Items from a data source:

╭──

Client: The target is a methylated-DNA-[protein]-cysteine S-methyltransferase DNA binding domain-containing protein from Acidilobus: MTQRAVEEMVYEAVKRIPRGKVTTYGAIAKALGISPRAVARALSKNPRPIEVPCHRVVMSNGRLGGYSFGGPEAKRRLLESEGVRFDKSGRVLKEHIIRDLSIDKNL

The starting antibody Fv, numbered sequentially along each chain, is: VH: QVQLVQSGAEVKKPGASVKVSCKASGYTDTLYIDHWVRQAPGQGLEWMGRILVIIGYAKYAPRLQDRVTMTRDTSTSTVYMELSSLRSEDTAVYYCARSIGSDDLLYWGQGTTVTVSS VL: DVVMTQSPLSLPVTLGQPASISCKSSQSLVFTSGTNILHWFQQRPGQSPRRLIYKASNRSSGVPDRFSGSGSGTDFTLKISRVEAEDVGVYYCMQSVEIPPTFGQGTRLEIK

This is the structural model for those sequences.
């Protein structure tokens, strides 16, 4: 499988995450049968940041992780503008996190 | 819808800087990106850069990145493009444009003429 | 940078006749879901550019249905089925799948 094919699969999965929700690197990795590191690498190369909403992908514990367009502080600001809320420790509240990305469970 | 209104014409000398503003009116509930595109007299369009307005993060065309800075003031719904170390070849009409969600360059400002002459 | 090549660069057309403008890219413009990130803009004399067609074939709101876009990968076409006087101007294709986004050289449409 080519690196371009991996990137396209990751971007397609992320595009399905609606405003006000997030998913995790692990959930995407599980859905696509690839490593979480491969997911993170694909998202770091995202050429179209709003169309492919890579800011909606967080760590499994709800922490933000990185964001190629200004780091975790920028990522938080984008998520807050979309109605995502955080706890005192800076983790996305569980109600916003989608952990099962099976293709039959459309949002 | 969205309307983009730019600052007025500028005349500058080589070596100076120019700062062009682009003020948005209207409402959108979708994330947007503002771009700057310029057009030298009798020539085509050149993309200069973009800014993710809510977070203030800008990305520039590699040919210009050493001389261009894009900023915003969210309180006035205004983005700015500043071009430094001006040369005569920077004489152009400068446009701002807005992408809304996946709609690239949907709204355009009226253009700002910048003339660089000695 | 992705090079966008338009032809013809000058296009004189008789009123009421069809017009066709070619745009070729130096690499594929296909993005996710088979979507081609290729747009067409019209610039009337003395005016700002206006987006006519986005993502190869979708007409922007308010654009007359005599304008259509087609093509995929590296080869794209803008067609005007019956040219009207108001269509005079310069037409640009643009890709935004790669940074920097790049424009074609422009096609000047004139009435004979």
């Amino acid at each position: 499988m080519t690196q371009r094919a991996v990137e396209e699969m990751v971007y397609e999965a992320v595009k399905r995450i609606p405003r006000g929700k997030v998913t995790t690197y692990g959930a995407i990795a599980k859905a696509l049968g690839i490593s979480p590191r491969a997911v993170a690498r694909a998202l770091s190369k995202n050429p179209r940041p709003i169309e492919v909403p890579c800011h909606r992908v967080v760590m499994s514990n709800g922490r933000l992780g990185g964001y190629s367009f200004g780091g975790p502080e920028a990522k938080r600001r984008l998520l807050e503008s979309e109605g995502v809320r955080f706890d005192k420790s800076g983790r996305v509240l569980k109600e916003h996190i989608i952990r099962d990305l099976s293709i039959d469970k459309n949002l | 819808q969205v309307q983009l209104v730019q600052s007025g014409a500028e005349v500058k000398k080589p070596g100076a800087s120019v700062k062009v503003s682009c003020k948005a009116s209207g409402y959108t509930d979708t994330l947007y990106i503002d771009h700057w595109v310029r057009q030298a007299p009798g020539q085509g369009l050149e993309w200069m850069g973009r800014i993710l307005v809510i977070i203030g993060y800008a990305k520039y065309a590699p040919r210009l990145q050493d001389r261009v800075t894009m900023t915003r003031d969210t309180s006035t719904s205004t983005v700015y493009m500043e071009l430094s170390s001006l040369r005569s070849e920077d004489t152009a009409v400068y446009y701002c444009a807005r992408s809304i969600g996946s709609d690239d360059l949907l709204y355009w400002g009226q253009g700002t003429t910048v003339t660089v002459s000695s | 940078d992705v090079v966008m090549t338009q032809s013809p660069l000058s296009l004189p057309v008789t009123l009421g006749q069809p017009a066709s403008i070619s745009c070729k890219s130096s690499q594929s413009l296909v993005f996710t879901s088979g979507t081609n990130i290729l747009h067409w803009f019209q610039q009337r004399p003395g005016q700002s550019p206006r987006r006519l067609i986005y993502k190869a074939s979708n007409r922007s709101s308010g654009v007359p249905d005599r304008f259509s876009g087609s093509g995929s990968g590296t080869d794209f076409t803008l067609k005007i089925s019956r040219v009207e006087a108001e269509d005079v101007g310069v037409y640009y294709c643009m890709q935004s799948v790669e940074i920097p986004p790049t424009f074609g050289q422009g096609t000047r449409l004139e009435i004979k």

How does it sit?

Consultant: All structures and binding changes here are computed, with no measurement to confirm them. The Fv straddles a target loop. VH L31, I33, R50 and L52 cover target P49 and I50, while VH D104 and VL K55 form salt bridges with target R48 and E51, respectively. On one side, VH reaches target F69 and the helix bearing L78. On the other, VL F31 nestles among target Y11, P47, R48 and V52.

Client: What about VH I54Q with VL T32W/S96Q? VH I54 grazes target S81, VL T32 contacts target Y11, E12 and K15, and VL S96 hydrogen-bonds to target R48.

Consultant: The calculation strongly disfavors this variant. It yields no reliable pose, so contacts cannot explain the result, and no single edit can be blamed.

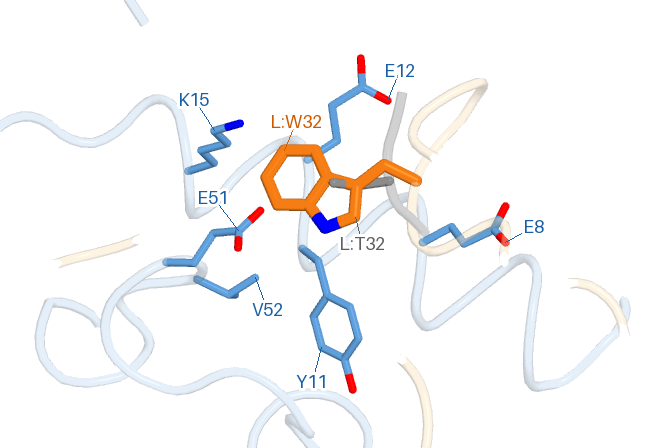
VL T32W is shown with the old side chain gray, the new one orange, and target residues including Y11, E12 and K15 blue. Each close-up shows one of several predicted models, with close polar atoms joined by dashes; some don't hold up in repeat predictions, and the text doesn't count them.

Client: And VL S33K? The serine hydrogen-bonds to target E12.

╰──

Work to complete: Work out how many lines above have the string "bonds" in them, and give only the number.

Answer section: 2